The online optimal transmission policy and outage performance are investigated for energy harvesting (EH) two-way relay (TWR) networks by exploiting a real-data-driven stochastic EH model. In this network, two solar-powered source nodes are both equipped with finite-sized batteries, and communicate with each other via a relay node. Two energy supply modes are studied for the relay node: fixed power (FP) or solar-powered as an EH node with a finite-sized battery. The long-term outage probability of the TWR network is optimized by adapting the transmission power of all EH nodes to the causal solar EH condition, the fading channel states and the energy storage of their batteries. Thus, the framework is formulated as a Markov decision process (MDP), and the reward function is defined as the complement of the network's conditional outage probability, whose exact closed-form is derived theoretically. Based on the MDP model, the optimal transmission policy and expected outage probability of the network are computed.

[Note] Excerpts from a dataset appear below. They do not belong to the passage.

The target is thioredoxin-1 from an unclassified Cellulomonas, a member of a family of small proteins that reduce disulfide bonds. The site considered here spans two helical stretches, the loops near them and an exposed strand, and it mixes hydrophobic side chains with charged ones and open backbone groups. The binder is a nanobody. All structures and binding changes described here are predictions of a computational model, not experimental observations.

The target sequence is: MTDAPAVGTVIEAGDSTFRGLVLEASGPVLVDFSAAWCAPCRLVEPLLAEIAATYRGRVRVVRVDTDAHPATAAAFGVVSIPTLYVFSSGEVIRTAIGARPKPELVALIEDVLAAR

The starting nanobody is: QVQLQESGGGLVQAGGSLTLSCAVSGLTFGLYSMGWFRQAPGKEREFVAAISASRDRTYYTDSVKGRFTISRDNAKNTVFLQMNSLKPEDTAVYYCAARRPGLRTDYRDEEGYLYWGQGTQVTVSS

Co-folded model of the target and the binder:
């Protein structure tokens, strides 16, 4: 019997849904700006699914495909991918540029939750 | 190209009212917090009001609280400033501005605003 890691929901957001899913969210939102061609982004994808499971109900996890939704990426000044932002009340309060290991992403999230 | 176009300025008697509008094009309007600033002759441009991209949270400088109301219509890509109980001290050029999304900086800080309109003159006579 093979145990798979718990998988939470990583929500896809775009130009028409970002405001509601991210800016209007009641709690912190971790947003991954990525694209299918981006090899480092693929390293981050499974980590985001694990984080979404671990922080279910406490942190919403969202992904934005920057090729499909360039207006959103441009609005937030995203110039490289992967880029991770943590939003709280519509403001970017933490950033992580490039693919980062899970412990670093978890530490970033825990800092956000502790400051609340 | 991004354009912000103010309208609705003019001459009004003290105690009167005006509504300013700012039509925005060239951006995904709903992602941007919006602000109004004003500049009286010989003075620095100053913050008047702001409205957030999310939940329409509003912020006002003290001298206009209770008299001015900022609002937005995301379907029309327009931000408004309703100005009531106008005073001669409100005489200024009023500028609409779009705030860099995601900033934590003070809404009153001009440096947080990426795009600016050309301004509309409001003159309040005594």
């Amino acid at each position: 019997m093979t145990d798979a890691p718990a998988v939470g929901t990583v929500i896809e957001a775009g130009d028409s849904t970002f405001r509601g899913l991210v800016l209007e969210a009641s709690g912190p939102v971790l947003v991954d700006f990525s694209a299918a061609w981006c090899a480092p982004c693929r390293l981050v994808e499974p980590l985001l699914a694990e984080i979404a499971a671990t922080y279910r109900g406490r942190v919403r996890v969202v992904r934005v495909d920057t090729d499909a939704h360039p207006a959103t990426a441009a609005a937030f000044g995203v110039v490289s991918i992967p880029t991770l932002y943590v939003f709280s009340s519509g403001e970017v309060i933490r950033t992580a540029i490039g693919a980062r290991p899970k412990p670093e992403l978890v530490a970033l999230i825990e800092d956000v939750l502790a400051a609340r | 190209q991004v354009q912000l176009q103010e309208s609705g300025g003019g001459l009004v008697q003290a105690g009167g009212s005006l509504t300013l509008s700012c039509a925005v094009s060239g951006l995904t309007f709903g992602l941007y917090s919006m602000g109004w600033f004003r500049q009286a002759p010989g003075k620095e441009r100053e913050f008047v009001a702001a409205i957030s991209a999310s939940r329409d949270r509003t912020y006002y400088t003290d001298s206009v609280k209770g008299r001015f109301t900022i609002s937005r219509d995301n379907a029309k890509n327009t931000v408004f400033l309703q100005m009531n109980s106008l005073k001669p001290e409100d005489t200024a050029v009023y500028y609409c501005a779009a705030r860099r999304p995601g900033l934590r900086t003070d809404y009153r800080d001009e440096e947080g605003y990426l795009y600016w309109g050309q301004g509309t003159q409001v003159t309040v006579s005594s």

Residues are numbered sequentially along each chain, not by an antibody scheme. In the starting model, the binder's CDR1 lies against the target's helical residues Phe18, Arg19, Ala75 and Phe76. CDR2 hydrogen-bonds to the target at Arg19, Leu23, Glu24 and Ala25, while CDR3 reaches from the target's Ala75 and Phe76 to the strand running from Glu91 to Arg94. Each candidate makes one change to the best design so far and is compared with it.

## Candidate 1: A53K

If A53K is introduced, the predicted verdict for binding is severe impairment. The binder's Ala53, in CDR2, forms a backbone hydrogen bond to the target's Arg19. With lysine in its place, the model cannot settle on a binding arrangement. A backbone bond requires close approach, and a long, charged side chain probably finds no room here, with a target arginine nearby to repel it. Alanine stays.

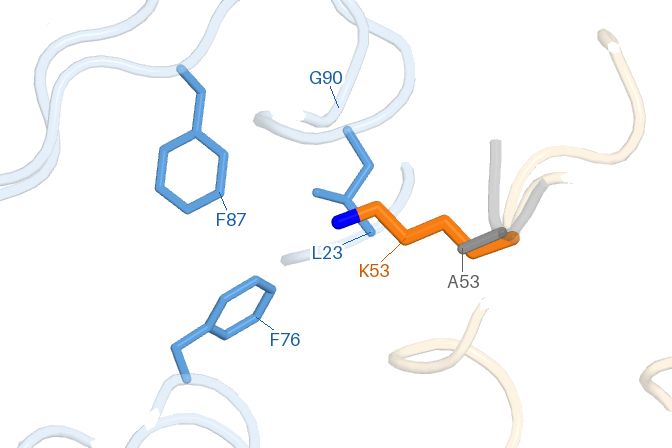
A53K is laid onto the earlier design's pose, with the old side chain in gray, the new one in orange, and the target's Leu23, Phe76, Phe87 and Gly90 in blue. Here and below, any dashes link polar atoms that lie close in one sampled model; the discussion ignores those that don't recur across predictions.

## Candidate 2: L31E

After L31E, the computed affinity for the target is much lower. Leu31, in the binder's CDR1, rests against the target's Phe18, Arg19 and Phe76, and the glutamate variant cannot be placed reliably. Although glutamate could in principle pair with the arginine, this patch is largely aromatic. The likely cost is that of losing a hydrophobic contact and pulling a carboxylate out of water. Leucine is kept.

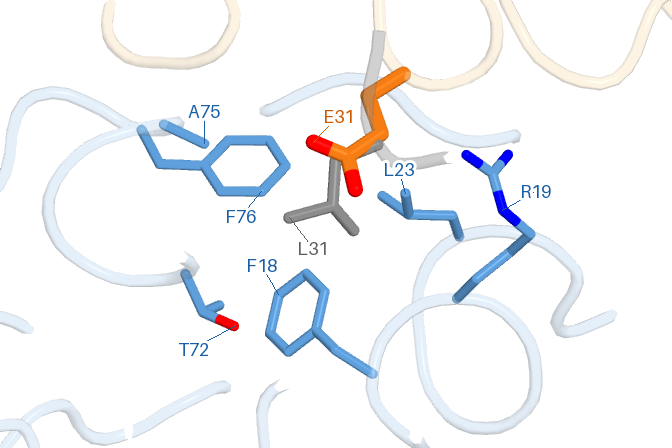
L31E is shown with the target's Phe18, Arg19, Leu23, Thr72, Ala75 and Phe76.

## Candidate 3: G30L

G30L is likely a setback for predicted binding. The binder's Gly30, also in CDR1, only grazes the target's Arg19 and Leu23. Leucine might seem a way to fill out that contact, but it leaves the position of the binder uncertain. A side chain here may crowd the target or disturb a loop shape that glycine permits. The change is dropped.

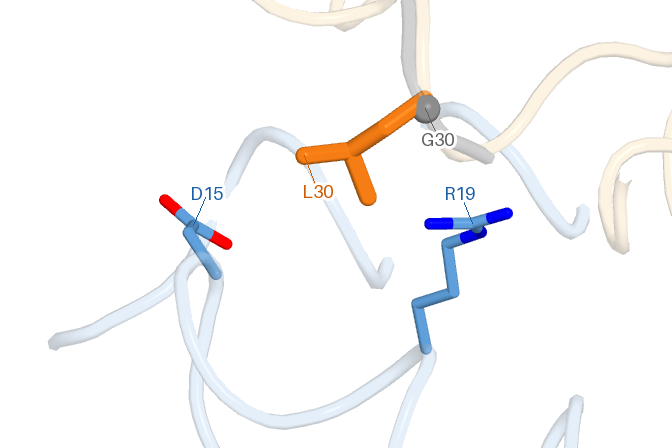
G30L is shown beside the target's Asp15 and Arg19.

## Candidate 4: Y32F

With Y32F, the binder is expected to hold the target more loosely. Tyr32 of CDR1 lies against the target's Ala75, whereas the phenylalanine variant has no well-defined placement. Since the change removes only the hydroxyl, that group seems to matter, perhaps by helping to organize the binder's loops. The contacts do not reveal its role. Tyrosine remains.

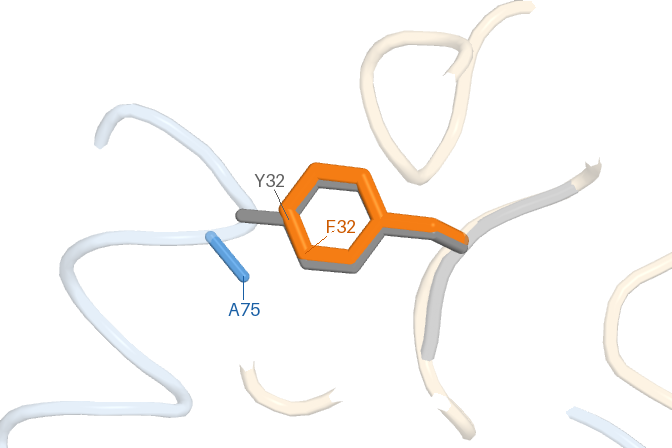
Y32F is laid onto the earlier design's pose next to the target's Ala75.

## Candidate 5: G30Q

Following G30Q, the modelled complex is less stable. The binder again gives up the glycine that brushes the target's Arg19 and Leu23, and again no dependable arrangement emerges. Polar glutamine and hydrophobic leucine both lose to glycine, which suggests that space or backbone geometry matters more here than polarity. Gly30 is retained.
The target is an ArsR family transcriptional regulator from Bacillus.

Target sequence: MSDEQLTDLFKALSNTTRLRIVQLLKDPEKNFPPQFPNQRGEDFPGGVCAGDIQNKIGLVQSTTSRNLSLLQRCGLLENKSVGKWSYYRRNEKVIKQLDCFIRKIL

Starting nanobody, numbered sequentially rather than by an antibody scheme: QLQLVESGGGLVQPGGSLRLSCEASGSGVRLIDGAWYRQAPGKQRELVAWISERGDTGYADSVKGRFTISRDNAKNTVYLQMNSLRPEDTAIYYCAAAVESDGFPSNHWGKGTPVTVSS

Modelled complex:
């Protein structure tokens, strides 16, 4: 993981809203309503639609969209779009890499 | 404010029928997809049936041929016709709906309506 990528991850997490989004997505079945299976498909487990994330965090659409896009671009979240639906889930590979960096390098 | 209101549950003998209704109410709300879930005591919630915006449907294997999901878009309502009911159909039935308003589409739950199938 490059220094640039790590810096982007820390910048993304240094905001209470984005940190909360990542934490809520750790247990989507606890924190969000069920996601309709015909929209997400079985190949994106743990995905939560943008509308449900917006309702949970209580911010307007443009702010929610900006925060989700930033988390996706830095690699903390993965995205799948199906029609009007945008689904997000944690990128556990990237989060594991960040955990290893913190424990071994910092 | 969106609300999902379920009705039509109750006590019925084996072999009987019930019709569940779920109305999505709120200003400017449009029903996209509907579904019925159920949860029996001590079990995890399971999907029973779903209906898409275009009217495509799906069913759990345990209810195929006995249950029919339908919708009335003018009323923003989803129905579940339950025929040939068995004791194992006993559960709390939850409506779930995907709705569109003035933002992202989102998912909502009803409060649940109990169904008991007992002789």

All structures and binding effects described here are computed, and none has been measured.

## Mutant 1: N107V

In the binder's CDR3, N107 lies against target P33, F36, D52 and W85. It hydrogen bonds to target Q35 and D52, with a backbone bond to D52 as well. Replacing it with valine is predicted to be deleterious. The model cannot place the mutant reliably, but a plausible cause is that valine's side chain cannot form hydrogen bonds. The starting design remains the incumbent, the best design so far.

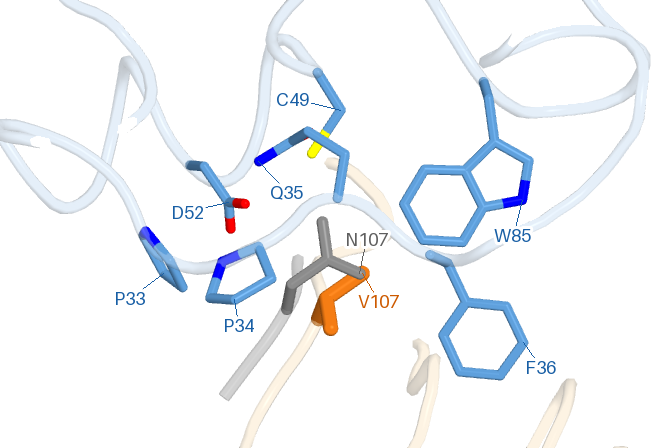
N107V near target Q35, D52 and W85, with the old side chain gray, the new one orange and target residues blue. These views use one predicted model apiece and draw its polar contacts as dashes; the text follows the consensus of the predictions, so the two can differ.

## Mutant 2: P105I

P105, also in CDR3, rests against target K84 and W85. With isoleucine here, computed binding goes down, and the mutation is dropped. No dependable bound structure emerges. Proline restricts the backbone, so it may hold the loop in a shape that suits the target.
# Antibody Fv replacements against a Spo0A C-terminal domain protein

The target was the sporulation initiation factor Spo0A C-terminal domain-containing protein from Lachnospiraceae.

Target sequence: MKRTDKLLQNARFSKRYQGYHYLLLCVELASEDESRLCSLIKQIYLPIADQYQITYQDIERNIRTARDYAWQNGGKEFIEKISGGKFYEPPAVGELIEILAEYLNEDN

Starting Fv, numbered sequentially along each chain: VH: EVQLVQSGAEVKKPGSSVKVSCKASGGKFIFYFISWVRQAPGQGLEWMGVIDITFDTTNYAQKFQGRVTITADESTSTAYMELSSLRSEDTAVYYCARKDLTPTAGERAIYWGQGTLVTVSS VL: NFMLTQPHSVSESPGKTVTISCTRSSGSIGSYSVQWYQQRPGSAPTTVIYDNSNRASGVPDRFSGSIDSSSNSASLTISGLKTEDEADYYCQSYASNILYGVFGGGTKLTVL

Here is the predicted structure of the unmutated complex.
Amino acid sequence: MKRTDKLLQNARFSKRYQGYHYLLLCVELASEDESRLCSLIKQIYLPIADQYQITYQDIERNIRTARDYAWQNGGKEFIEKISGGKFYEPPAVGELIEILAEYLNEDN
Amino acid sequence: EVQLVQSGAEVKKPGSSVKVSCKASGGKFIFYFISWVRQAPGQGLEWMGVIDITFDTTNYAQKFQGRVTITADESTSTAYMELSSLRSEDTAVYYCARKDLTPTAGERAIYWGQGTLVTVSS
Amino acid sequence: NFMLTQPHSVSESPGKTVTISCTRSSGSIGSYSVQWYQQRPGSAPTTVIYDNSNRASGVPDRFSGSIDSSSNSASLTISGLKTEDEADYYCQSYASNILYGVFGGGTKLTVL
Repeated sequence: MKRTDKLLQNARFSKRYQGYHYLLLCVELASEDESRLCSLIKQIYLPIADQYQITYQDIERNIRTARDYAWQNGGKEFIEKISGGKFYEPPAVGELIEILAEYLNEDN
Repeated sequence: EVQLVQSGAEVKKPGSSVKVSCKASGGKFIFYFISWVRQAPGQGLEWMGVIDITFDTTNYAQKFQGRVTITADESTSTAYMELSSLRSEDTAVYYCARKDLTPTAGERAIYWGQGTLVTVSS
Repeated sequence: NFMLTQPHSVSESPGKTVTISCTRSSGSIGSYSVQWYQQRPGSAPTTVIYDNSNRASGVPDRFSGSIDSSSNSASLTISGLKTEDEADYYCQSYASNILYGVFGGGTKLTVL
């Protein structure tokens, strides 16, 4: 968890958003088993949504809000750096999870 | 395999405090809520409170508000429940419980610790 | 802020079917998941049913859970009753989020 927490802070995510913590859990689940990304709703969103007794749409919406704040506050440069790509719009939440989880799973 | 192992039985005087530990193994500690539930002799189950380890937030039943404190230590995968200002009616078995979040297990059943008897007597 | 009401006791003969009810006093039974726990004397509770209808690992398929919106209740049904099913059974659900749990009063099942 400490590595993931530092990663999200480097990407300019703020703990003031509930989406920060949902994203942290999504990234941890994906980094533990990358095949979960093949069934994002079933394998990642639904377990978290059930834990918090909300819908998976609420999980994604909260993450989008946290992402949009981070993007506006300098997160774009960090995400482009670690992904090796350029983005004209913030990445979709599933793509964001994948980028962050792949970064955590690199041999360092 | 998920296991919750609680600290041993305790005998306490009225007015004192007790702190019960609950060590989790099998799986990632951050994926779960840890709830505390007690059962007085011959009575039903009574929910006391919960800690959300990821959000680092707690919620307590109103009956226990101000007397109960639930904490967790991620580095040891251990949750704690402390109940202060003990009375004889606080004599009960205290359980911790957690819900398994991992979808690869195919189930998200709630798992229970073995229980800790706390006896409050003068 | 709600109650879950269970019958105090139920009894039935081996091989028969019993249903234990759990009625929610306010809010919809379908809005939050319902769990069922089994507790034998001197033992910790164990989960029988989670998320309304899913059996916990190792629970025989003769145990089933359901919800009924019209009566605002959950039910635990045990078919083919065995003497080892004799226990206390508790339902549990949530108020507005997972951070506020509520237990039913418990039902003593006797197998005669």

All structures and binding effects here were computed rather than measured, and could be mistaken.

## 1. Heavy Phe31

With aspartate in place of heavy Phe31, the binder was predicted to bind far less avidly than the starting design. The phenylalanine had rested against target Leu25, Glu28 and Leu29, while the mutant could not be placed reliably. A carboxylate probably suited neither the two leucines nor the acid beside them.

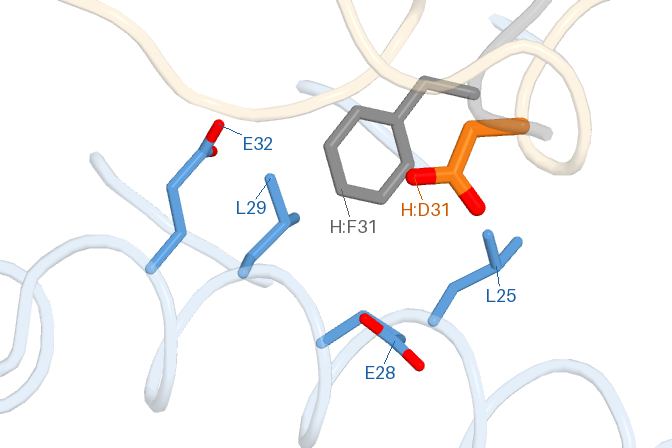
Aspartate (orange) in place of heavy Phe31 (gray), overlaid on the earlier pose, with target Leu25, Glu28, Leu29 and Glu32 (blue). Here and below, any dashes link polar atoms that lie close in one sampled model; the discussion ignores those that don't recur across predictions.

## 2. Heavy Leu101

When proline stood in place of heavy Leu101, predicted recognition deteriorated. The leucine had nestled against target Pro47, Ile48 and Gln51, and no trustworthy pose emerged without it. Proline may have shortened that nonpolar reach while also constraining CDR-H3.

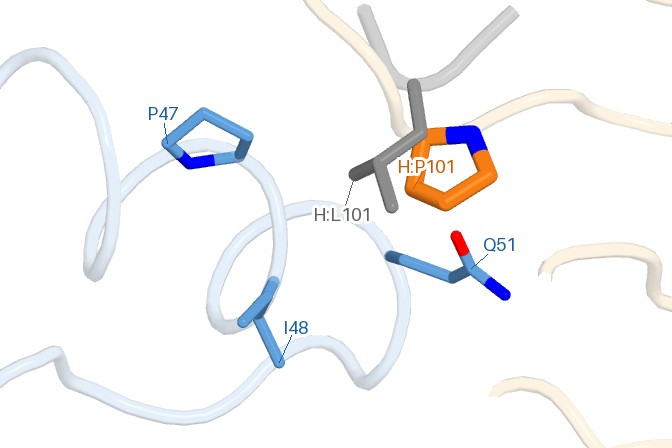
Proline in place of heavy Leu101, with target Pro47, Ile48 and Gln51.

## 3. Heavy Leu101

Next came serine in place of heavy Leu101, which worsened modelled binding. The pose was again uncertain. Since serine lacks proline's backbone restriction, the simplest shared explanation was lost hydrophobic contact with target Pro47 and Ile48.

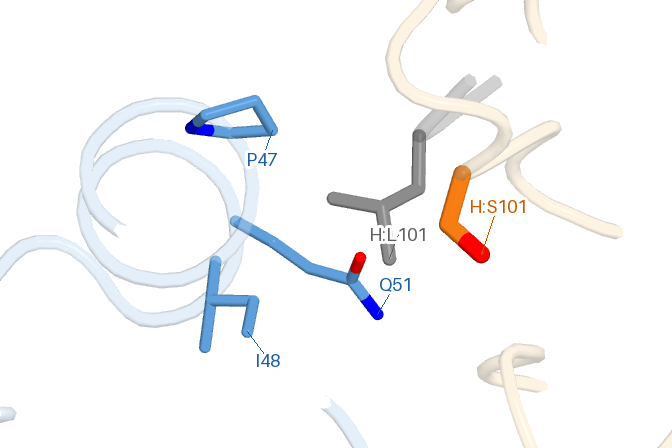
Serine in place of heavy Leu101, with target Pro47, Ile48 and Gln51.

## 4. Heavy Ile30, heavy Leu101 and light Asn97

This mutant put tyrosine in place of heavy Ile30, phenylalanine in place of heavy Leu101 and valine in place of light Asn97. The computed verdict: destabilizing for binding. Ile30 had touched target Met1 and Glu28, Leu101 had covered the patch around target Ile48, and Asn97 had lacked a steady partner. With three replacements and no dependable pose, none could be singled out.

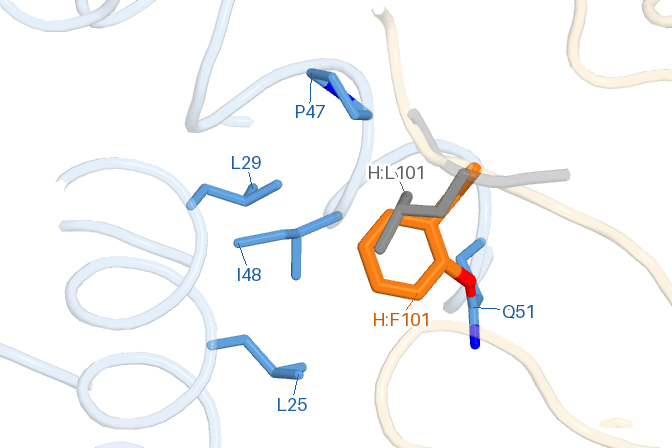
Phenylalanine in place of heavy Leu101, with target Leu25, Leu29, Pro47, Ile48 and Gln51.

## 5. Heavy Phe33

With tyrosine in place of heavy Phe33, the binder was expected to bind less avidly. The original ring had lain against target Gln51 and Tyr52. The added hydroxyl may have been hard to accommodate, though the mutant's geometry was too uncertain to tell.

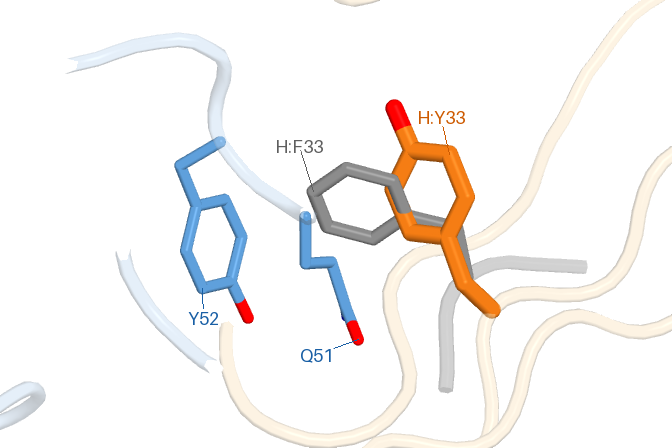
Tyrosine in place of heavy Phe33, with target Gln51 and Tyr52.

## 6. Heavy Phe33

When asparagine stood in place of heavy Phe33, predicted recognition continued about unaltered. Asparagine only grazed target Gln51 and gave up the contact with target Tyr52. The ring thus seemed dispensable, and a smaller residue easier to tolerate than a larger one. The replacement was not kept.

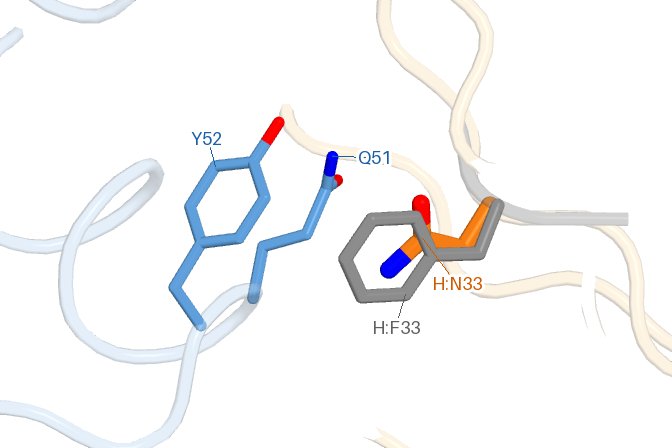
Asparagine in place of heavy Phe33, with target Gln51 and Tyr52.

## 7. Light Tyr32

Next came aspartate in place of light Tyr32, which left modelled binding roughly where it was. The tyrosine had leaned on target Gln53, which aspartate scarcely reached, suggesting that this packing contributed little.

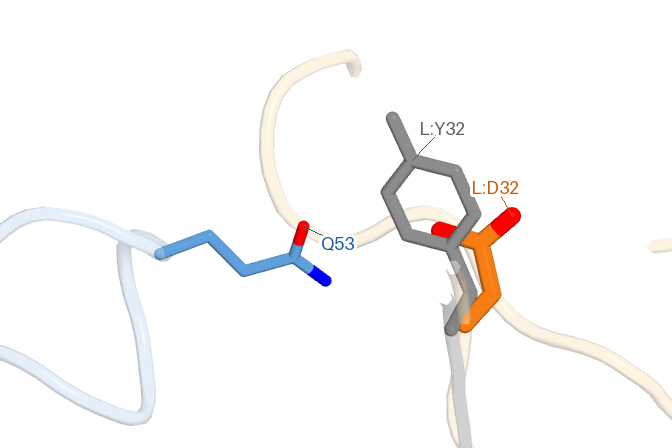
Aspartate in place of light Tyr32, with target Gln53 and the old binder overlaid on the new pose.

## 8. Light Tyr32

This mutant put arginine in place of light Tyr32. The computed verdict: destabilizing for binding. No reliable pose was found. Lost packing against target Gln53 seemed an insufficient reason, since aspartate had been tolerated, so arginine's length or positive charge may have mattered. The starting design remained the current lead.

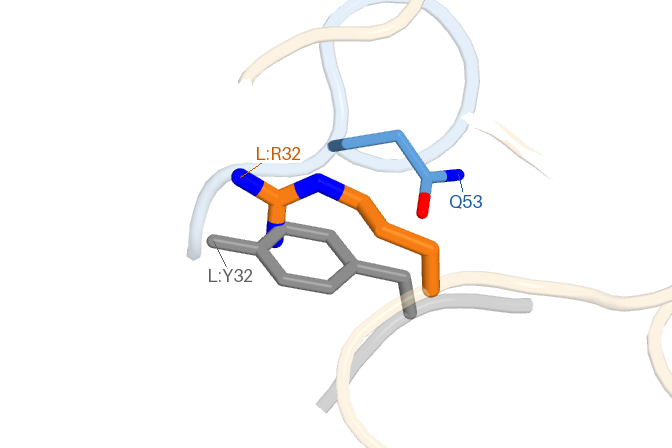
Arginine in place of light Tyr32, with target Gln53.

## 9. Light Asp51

In the FP relay mode, a two-dimensional (2D) on-off threshold structure of the optimal policy is revealed, and it shows the 2-D zero-action, non-conservative and power-converged properties of the power actions of the two EH source nodes. This special property indicates the transmission interaction between the two EH source nodes. Further, the outage performance limit of the network is found out to be determined by the deficiency probability of network batteries, and it reflects the impact of the EH capabilities of the two source nodes on the network performance. Moreover, in the EH relay mode, a more complicated three-dimensional on-off threshold structure of the optimal policy and the outage performance limit of the network are also derived, reflecting the impact of the EH relay on the network's power allocation and outage performance, respectively. Finally, computer simulations are demonstrated to verify the theoretical analysis.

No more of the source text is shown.